Sorry, these statements are false. Using open source libraries means you need to follow the terms of the licenses. Some licenses just state you have to acknowledge the original copyright and license in derived works (eg, MIT) while others actually require you continue the same rights and license your code under the same model (eg, GPL). Either way, whether you charge for the app or not is entirely irrelevant, and giving the app away for free absolutely does not absolve you of your obligations to follow the licenses of other code/libraries you've used.


I'm sorry, but this thread has left this statement which reflect a confusing view of copyright that is becoming too pervasive. Mainly because these arguments keep being repeated without thinking they don't address all situations.

Developers own the right to their code and can assign different licenses as they see fit. You're bound by the license of the code you use. If you contact the developer of a GPL codebase and ask him to cut you a break you may get permission to use their code in your non-gpl application regardless of the license the code has everywhere else.

This is exactly what he meant by:

we have the developer's consent, there are no issues.
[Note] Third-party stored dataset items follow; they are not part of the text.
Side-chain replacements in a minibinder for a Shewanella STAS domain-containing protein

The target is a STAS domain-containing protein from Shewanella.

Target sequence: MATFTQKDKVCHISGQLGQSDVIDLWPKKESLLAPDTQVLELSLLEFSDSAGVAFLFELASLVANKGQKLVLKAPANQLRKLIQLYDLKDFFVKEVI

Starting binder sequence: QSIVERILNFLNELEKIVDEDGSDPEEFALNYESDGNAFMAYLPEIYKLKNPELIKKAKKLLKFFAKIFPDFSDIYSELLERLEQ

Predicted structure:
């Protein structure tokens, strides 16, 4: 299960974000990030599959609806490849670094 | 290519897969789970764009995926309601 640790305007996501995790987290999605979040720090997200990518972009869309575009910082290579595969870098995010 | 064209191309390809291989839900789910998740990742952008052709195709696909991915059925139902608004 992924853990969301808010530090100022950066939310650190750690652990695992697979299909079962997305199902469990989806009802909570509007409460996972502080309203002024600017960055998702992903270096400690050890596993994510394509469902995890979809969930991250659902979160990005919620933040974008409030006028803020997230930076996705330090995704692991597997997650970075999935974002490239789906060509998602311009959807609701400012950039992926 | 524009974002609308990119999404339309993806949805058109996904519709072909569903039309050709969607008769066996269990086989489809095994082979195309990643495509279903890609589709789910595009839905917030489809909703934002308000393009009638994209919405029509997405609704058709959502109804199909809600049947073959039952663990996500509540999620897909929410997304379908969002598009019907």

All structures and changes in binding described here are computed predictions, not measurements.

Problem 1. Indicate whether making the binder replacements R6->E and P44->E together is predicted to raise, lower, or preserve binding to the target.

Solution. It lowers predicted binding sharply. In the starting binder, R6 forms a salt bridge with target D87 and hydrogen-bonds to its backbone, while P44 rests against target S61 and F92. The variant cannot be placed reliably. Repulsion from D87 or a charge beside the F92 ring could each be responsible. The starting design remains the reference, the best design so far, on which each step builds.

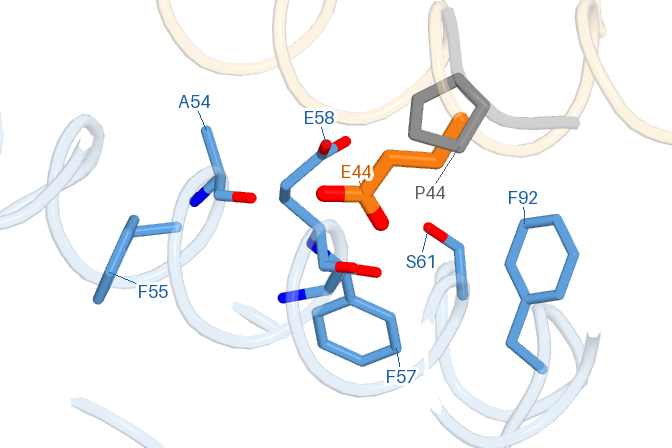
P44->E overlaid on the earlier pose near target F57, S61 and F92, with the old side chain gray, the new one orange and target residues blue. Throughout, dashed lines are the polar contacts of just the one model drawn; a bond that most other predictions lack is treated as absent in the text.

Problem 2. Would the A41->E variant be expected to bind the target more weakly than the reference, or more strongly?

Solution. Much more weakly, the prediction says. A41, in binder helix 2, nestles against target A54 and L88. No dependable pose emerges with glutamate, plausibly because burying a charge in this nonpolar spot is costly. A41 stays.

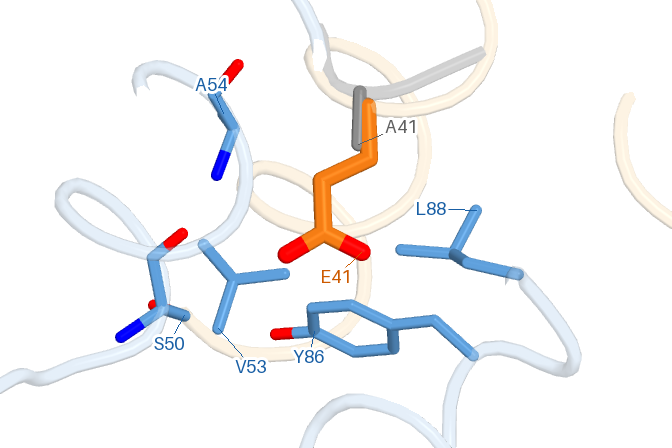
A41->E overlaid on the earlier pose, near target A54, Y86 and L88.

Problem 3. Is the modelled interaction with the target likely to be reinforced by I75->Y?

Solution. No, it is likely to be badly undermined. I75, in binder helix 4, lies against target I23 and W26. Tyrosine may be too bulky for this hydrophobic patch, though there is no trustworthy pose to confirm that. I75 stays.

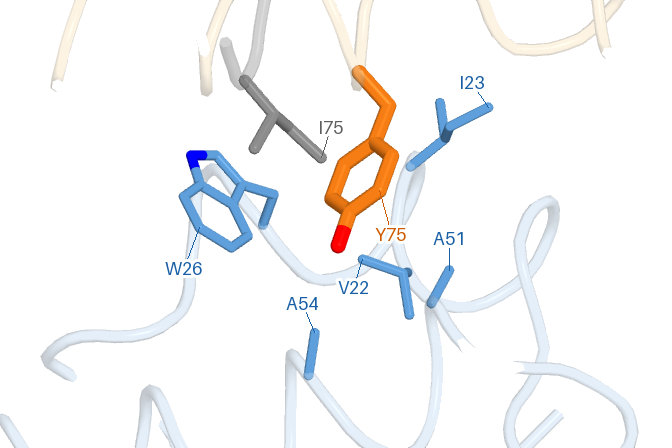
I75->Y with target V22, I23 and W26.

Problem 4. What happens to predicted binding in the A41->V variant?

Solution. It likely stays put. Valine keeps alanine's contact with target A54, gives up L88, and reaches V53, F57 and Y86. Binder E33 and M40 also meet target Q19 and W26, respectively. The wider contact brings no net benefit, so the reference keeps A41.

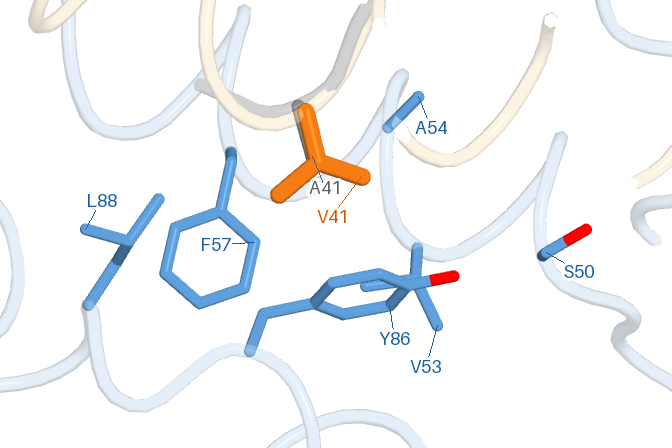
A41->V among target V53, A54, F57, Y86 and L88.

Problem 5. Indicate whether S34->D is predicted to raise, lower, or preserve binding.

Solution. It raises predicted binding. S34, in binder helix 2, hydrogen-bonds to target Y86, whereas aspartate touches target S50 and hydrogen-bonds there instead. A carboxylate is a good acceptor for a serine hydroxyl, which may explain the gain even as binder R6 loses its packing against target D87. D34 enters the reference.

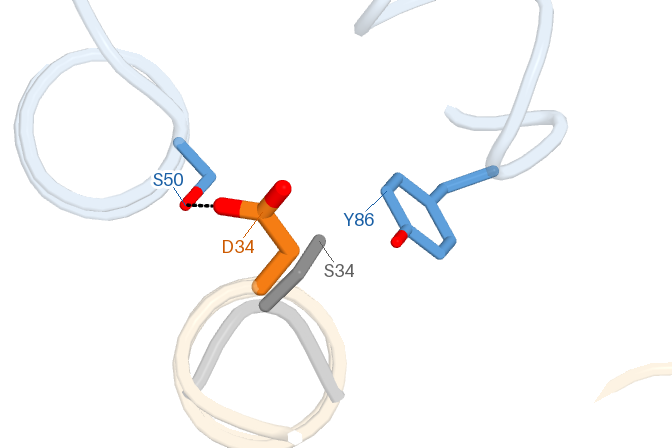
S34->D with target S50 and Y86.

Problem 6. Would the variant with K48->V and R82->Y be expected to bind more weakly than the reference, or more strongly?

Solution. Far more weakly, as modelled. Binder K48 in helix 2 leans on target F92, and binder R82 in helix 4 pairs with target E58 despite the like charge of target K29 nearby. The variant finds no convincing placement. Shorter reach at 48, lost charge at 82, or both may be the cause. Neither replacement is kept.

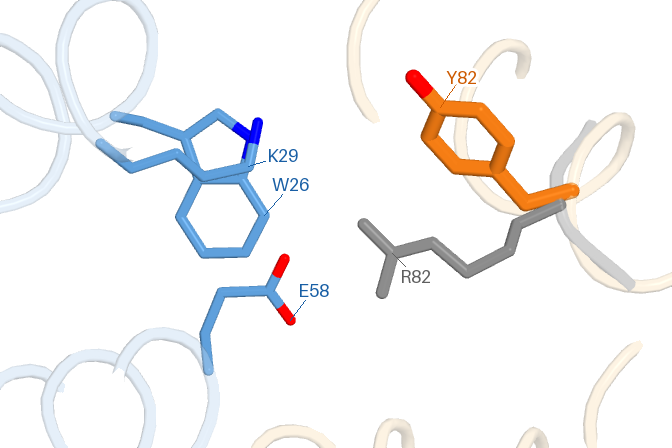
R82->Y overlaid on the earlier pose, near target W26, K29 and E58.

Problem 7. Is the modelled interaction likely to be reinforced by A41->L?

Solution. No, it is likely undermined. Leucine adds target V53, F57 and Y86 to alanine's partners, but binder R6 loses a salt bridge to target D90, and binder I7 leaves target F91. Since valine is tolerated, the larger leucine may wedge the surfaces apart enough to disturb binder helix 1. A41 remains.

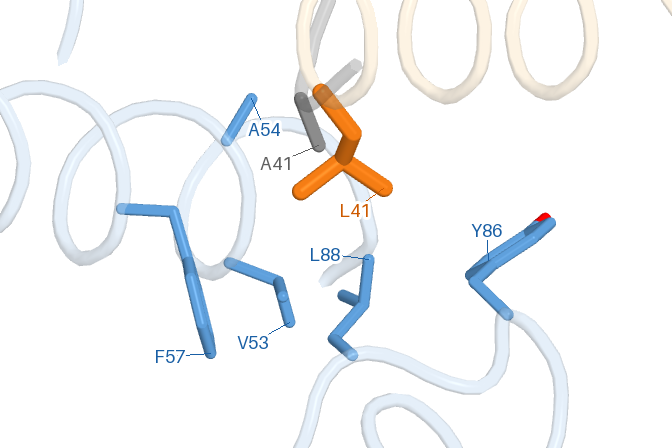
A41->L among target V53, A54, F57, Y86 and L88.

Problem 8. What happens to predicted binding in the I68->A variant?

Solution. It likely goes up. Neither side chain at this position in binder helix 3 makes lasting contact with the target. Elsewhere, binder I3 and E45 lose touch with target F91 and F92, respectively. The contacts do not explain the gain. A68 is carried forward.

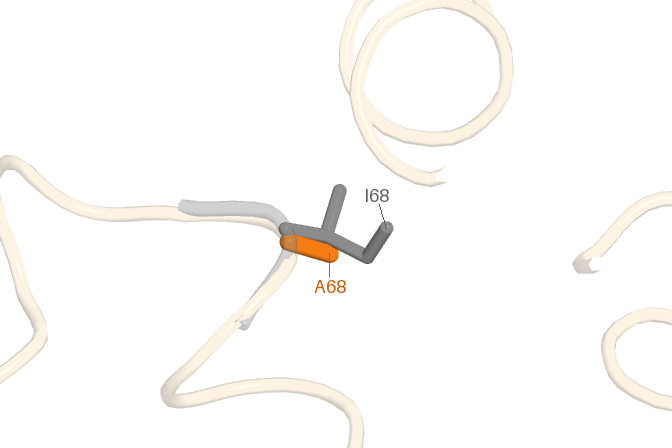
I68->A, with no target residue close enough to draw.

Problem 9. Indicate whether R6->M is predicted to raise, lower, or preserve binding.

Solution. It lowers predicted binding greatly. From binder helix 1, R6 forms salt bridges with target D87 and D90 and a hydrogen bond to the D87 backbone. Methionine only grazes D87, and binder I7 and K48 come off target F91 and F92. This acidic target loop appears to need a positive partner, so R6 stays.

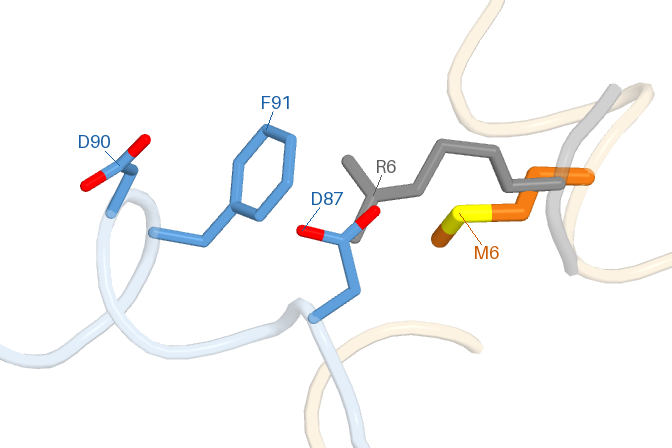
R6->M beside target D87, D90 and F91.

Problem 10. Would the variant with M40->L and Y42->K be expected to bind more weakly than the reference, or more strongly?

I understand what you're going for but your statement, while correct in its majority, doesn't address the most important part. You started by "these statements are false" and they are not. They're different situations covering different scenarios but the very last one trumps all. If you have the developer's consent you're not bound by the "usual" license of the code.


In projects with lots of developers this may become an issue but doesn't change a thing: Developers own their code and, as such, own the license that code is ruled by in its different instances. A developer could release the very same code under three different licenses and let a friend include it in an iOS app even if one of the three before is GPL.


After the VLC fiasco I would've thought this is common knowledge to all.